Unlike previous problem sets, this one is not a collection of exercises from the material in the lectures, instead it gives you practice computing fundamental groups.

1. Show that if \(X\) is path connected, then for any two points \(x_0\) and \(x_1\) in \(X\), \(\pi(X,x_0)\) is isomorphic to \(\pi(X,x_1)\).

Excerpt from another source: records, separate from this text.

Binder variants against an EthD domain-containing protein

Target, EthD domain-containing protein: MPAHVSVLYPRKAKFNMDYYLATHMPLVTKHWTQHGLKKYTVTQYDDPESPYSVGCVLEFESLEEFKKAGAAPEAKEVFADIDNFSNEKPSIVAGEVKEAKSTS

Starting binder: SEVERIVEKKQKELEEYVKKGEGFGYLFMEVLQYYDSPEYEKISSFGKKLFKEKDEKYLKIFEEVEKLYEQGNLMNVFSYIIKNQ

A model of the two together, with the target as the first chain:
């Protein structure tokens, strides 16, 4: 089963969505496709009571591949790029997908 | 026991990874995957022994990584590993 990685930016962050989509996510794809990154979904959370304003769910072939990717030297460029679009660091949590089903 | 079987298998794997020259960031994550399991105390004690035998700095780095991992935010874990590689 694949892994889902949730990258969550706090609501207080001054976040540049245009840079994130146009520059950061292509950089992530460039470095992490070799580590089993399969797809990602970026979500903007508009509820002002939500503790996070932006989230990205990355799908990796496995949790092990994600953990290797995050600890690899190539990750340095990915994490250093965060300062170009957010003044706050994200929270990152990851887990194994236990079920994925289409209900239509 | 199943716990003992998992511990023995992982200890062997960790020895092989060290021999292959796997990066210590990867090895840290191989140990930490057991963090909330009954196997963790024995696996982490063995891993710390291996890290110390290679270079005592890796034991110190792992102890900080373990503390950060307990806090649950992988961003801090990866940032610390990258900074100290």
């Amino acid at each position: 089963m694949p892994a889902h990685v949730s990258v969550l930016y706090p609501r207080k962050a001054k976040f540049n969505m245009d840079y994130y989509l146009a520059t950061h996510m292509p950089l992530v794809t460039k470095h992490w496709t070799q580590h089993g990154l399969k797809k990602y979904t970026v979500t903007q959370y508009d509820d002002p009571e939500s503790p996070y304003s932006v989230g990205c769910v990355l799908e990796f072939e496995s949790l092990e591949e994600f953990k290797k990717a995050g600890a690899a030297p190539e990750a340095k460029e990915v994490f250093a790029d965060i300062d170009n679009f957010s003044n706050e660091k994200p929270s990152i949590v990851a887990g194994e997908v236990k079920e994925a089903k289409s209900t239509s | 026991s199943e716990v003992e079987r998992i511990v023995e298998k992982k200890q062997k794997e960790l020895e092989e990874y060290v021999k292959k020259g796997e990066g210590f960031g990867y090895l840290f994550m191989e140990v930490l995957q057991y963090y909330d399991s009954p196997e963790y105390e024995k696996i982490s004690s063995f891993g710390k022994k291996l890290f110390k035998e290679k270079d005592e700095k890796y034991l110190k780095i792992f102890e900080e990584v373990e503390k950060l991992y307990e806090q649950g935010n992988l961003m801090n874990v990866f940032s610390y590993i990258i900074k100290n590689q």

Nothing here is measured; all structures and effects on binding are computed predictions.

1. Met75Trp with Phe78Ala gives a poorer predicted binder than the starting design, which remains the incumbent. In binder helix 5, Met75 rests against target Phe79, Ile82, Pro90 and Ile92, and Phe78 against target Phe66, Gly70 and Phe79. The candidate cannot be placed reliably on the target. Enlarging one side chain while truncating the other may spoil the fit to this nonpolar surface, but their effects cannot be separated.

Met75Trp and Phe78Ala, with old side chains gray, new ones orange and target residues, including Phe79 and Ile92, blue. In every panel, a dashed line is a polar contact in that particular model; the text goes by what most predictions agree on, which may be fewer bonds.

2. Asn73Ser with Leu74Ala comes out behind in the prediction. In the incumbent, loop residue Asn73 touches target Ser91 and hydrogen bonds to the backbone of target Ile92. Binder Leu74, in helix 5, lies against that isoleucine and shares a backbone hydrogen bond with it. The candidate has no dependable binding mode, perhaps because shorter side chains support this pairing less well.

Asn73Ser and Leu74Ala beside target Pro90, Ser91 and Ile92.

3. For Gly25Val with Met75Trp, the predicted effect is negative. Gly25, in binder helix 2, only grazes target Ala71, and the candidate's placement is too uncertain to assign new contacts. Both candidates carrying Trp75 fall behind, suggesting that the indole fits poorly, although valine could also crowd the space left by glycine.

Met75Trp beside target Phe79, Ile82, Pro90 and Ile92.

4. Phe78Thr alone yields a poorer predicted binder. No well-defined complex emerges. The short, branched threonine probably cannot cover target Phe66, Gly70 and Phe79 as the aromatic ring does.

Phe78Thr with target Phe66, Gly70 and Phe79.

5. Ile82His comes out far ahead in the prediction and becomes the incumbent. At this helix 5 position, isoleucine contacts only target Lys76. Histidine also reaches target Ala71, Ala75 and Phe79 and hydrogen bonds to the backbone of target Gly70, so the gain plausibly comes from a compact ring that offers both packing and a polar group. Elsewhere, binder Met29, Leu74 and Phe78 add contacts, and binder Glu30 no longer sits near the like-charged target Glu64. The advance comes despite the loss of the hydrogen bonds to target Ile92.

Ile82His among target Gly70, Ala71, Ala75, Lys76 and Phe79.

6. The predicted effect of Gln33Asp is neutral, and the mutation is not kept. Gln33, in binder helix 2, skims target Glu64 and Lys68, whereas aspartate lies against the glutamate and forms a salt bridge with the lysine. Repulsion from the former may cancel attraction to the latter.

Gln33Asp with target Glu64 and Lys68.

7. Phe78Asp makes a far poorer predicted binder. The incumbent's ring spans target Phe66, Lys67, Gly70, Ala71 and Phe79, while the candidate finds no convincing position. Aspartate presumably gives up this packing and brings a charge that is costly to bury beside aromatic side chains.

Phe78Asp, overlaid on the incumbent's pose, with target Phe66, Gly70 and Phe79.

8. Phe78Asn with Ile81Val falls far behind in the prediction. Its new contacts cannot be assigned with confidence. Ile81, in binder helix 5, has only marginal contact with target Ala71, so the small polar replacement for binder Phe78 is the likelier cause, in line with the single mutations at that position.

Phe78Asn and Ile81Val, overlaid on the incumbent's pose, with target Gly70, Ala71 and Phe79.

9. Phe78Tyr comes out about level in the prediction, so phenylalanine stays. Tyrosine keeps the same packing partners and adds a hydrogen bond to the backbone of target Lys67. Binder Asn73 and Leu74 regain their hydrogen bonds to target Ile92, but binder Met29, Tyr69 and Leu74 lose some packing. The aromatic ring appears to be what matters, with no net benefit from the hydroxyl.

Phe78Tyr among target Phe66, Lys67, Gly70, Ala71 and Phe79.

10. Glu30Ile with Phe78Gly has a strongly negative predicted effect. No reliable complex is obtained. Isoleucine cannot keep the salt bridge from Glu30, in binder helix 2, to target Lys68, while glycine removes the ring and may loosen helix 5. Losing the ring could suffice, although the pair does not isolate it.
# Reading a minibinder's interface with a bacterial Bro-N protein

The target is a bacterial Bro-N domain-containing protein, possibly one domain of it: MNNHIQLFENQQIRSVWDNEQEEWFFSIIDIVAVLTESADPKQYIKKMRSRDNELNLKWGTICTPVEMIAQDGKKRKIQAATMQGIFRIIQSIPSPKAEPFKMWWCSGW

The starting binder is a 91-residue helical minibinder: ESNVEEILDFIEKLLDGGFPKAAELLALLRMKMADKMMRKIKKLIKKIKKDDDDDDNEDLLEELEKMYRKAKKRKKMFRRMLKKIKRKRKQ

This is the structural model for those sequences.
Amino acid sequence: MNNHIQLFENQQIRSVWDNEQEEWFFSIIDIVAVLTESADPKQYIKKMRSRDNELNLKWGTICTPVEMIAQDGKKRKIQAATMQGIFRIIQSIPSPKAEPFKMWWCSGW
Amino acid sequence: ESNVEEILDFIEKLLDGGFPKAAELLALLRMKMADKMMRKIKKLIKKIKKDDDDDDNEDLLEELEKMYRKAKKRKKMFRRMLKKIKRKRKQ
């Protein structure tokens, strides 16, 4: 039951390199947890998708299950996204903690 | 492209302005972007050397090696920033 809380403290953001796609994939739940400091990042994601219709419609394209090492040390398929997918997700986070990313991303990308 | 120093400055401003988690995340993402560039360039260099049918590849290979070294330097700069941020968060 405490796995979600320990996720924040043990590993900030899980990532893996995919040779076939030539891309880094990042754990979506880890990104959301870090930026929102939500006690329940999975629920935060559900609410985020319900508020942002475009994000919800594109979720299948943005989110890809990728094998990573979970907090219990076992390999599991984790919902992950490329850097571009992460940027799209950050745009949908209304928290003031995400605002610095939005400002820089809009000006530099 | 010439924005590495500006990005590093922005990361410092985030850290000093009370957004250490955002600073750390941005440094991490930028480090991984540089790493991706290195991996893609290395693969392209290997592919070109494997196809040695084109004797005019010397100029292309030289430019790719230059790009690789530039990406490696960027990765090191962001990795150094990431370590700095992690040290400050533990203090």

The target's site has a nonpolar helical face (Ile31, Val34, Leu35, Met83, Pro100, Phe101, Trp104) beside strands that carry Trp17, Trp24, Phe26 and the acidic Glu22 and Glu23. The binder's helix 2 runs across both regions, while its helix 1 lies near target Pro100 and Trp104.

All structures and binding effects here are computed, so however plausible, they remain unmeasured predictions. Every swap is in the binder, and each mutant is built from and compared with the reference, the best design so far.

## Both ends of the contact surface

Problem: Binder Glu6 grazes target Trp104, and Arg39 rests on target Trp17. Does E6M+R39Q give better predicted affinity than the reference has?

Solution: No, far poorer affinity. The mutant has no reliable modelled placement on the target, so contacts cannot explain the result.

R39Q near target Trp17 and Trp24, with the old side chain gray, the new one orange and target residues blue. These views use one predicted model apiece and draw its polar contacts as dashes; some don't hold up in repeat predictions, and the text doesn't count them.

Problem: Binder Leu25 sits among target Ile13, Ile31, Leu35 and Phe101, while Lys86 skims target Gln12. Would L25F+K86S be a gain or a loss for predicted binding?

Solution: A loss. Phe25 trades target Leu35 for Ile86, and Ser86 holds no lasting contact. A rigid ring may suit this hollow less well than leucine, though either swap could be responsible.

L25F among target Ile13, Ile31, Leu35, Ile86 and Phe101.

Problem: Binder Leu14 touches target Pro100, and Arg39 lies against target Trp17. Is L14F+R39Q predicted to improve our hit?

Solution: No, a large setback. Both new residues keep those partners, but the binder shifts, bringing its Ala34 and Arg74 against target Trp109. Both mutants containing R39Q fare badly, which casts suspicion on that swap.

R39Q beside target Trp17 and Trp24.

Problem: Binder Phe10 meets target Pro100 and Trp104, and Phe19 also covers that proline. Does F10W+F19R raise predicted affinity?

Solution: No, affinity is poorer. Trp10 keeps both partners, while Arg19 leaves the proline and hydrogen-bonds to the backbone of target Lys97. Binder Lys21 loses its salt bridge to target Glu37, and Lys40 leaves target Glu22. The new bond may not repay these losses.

More generally, show that in any groupoid \(G\), if there is a morhpism from \(x\) to \(y\), then the group of automorphisms of \(x\), \(\hom_G(x,x)\), is isomorphic to \(\hom_G(y,y)\).

   Thanks to this result in the following questions about fundamental groups you are free to pick any base point you’d like.

2. Compute the fundamental group of the space \(X\) consisting of a circle and one of its diameters by using van Kampen in a different way from what we did in class: take \(U\) and \(V\) to be the left and right halves of \(X\) (here, I’m picturing the diameter as horizontal), so that \(U \cap V\) has 3 pieces.
3. Compute the fundamental group of a sphere with a diameter.
4. Compute the fundamental group of the Klein bottle. One construction of a Klein bottle is to take a rectangle and indentify the opposite sides as shown in the figure below. Anopther construction is to start with a Moebius band, whose boundary is a single simple closed curve \(C\), and sew in a disk by identifying its boundary (which is just a circle) with \(C\). Choose either one of those constructions or another if you prefer, just say which one you’re using.

1. The compact orientable surface of genus \(g\) is like a torus but with \(g\) holes instead of just one (below there is a picture a surface of genus 3). Compute it’s fundamental group.